───── Dataset entries

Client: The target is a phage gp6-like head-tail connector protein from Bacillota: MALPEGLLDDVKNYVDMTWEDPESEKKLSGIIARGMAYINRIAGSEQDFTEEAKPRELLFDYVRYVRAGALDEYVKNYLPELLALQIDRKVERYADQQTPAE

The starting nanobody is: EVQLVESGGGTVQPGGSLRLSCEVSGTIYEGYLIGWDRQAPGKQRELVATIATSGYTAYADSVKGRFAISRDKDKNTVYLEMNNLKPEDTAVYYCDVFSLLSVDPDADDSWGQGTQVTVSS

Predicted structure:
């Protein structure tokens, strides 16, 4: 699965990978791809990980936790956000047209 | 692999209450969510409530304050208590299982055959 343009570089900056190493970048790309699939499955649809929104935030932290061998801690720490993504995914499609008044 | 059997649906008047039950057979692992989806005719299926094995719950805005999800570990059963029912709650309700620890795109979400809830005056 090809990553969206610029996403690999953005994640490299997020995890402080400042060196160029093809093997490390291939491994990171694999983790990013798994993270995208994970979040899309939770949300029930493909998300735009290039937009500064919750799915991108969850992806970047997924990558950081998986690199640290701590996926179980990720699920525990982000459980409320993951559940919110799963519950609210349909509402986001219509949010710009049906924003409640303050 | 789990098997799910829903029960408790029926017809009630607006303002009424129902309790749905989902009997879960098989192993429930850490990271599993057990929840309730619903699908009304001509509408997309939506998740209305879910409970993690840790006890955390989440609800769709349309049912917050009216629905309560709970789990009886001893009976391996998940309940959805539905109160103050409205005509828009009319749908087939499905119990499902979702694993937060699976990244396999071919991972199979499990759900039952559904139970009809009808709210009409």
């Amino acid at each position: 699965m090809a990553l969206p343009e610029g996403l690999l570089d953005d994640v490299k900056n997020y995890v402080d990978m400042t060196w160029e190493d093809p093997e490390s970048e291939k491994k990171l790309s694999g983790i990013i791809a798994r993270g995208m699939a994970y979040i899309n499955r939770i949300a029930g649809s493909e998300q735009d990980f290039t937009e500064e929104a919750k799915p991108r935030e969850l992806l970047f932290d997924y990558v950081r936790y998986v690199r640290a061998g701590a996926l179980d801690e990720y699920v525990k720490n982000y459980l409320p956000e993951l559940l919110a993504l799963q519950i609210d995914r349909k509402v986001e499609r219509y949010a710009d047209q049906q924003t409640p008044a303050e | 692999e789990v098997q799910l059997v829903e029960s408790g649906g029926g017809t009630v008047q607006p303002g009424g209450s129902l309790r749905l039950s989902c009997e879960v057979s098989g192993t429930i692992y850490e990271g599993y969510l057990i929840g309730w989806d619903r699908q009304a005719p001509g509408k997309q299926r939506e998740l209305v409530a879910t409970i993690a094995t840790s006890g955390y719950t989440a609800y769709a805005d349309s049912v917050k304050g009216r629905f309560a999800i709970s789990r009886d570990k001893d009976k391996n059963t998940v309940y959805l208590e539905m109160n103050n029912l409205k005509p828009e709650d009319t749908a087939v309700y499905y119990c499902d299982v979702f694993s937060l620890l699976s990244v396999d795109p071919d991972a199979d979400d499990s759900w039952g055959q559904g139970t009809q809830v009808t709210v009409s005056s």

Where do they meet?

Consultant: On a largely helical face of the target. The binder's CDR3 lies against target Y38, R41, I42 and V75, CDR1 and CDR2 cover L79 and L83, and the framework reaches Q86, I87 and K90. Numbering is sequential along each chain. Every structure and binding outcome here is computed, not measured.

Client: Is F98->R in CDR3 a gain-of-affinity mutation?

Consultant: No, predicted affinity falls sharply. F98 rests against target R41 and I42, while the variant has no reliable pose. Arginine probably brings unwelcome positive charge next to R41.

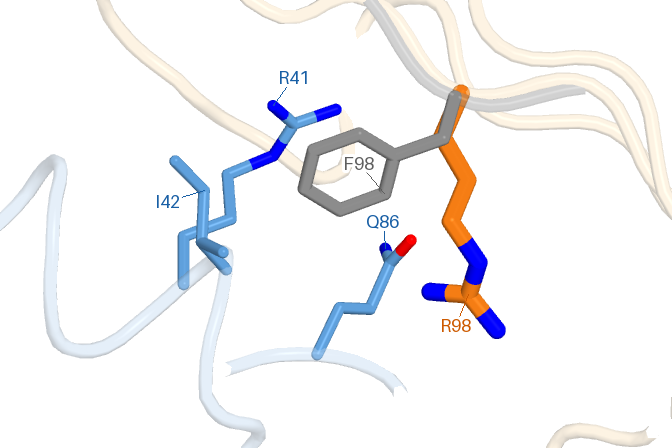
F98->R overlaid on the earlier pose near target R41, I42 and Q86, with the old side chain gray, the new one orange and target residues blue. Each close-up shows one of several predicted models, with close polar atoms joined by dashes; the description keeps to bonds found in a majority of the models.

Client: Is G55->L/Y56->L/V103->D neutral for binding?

──────────
───── Dataset entries

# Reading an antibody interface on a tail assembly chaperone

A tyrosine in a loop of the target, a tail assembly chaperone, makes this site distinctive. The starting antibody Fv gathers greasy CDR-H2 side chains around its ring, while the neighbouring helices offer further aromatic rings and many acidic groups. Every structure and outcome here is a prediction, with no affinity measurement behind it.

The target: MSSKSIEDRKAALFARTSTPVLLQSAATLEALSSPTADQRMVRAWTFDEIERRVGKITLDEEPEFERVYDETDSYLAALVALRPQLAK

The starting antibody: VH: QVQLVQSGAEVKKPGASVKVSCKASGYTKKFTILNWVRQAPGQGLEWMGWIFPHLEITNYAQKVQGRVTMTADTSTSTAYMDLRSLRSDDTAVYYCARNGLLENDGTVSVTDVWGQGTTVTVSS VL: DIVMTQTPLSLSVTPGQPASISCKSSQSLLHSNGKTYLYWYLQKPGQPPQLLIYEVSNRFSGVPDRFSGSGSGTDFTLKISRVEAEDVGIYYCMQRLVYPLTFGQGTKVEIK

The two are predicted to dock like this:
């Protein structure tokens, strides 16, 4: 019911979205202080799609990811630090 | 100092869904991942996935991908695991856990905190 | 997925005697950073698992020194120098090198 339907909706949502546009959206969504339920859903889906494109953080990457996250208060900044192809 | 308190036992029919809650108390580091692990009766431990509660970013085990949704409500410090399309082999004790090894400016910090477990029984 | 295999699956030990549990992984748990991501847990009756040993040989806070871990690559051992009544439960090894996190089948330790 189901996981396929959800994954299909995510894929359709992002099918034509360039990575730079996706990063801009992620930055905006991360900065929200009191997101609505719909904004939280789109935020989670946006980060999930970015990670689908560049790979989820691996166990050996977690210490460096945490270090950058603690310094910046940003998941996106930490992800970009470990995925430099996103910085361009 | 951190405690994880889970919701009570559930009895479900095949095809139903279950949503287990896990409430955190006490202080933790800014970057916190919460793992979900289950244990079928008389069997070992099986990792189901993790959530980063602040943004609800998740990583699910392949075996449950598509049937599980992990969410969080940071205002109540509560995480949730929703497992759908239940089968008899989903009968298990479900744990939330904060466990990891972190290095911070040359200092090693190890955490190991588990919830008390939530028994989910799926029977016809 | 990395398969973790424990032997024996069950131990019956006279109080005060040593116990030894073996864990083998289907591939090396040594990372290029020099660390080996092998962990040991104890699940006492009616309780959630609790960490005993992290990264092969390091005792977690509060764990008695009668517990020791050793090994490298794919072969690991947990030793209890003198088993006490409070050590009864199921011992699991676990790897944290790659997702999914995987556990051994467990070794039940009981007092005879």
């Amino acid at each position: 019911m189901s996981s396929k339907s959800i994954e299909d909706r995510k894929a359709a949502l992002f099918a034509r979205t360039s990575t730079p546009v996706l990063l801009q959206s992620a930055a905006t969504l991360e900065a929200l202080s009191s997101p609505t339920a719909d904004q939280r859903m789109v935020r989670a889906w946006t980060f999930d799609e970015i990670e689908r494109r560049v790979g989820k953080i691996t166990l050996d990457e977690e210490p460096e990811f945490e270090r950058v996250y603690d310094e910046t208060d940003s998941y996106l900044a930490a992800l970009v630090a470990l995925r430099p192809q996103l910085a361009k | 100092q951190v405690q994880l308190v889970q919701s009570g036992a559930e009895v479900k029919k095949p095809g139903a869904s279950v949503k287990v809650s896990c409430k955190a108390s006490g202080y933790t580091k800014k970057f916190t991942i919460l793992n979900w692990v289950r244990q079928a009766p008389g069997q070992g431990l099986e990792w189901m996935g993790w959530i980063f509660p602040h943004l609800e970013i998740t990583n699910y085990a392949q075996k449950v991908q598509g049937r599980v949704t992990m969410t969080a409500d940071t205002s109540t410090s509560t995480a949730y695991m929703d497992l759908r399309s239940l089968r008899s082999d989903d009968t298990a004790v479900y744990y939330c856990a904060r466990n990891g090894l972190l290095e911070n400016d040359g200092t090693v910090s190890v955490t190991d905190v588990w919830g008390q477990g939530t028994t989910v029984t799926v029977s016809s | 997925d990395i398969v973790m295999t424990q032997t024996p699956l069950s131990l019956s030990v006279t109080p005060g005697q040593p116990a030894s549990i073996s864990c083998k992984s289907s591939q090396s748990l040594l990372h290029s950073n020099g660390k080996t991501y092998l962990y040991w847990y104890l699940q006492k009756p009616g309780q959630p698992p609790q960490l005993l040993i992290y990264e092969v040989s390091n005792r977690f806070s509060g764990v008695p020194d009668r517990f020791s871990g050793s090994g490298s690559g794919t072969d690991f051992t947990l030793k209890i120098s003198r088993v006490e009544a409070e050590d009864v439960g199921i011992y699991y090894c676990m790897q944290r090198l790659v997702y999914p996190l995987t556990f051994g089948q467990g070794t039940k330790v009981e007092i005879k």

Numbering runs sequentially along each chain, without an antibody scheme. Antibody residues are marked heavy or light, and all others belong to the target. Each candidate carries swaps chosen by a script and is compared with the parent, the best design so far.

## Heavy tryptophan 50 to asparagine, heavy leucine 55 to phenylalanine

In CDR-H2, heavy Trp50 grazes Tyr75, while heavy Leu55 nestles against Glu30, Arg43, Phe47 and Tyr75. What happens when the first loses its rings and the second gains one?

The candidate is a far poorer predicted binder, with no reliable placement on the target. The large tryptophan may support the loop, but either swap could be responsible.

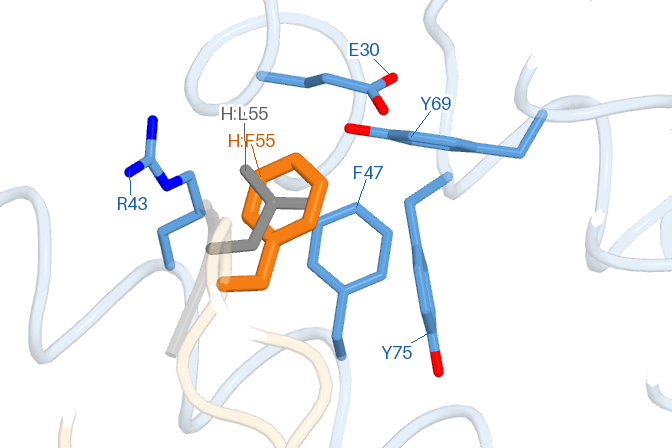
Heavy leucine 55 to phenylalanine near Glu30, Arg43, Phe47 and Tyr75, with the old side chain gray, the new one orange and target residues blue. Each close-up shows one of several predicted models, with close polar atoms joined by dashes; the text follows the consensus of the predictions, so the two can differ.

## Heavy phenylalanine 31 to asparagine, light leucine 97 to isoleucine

──────────
───── Dataset entries

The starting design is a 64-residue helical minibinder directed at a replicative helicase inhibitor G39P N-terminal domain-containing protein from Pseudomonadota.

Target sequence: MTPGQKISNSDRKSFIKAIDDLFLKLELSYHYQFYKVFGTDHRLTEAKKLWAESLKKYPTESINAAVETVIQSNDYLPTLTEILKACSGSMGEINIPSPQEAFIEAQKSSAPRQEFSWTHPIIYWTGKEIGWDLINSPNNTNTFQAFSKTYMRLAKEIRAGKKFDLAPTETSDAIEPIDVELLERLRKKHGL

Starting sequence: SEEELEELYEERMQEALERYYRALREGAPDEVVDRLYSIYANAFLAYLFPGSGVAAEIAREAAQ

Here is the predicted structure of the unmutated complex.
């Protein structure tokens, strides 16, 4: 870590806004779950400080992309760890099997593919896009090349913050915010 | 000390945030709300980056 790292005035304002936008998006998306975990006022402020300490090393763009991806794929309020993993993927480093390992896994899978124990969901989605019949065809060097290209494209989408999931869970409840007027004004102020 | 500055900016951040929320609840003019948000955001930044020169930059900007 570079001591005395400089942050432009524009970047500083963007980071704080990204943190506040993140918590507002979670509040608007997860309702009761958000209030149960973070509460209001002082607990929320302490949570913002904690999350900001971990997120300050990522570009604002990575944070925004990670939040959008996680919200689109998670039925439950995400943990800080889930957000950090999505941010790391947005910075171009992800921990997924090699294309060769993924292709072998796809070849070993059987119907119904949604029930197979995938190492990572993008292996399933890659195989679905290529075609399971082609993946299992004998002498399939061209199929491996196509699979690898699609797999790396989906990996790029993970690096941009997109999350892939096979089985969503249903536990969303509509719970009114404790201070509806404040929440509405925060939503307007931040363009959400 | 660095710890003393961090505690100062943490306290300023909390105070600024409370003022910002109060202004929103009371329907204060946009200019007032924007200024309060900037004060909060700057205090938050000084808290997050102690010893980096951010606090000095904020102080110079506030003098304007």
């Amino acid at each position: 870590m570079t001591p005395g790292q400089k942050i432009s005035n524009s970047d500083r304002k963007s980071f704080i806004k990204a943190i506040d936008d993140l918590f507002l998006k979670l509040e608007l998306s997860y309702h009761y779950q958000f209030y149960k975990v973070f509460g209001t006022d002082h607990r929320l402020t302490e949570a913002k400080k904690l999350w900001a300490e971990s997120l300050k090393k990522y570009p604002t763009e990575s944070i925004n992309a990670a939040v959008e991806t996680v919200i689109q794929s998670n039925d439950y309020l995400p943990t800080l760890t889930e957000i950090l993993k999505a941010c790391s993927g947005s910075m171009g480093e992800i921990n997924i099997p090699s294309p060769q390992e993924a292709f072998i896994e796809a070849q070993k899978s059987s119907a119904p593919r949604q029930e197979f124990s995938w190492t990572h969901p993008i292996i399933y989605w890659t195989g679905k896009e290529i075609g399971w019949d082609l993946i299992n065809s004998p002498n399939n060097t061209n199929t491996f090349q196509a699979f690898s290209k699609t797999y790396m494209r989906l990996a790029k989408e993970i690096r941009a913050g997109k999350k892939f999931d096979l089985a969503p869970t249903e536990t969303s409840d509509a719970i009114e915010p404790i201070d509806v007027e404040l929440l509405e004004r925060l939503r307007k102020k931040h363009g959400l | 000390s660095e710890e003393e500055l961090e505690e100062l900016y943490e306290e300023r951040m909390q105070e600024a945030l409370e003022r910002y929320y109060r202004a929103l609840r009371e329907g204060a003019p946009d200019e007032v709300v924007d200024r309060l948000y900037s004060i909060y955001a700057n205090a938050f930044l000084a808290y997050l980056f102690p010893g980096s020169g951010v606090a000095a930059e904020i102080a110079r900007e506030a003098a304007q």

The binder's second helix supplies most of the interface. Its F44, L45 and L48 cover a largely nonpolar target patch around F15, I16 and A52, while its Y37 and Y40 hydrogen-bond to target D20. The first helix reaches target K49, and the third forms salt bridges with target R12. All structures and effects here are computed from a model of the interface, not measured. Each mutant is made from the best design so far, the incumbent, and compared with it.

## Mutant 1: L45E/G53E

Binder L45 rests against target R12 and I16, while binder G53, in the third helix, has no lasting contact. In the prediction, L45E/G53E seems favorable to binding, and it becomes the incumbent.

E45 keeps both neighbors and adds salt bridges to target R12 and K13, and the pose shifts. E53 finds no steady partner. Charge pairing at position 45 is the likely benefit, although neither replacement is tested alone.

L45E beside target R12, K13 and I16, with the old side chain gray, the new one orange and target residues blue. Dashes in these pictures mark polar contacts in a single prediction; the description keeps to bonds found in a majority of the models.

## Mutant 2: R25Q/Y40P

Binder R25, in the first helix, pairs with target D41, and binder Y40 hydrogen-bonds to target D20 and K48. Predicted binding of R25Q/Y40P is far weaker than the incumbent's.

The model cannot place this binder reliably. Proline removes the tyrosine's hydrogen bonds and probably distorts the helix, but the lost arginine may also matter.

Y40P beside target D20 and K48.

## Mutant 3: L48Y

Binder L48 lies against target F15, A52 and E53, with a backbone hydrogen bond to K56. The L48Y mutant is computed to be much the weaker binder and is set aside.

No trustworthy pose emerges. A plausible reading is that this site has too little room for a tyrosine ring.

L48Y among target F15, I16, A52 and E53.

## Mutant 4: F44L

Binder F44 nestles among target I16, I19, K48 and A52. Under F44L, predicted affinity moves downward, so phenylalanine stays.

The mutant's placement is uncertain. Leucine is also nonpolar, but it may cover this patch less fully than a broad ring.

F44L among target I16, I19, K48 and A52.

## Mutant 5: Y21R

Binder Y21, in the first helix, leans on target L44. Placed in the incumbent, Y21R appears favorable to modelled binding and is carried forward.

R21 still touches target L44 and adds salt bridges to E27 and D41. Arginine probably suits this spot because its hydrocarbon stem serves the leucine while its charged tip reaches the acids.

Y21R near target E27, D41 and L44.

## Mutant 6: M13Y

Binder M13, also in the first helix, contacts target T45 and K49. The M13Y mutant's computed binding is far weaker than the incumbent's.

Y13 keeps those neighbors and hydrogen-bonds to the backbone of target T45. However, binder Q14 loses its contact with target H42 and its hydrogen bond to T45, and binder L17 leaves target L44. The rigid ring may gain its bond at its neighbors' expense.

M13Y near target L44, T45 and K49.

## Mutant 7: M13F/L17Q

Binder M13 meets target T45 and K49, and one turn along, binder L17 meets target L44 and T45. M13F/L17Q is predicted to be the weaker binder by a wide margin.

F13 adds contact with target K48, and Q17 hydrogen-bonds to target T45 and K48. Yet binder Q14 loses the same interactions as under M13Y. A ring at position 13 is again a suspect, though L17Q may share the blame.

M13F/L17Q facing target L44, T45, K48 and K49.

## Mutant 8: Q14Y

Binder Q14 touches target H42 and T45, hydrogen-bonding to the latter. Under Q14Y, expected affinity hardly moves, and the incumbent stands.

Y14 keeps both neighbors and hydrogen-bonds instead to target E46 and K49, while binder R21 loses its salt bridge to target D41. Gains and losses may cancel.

──────────

* [What you will do]:
Filter the records above down to the lines containing "sequence".

* [Response to the task]:
Target sequence: MTPGQKISNSDRKSFIKAIDDLFLKLELSYHYQFYKVFGTDHRLTEAKKLWAESLKKYPTESINAAVETVIQSNDYLPTLTEILKACSGSMGEINIPSPQEAFIEAQKSSAPRQEFSWTHPIIYWTGKEIGWDLINSPNNTNTFQAFSKTYMRLAKEIRAGKKFDLAPTETSDAIEPIDVELLERLRKKHGL
Starting sequence: SEEELEELYEERMQEALERYYRALREGAPDEVVDRLYSIYANAFLAYLFPGSGVAAEIAREAAQ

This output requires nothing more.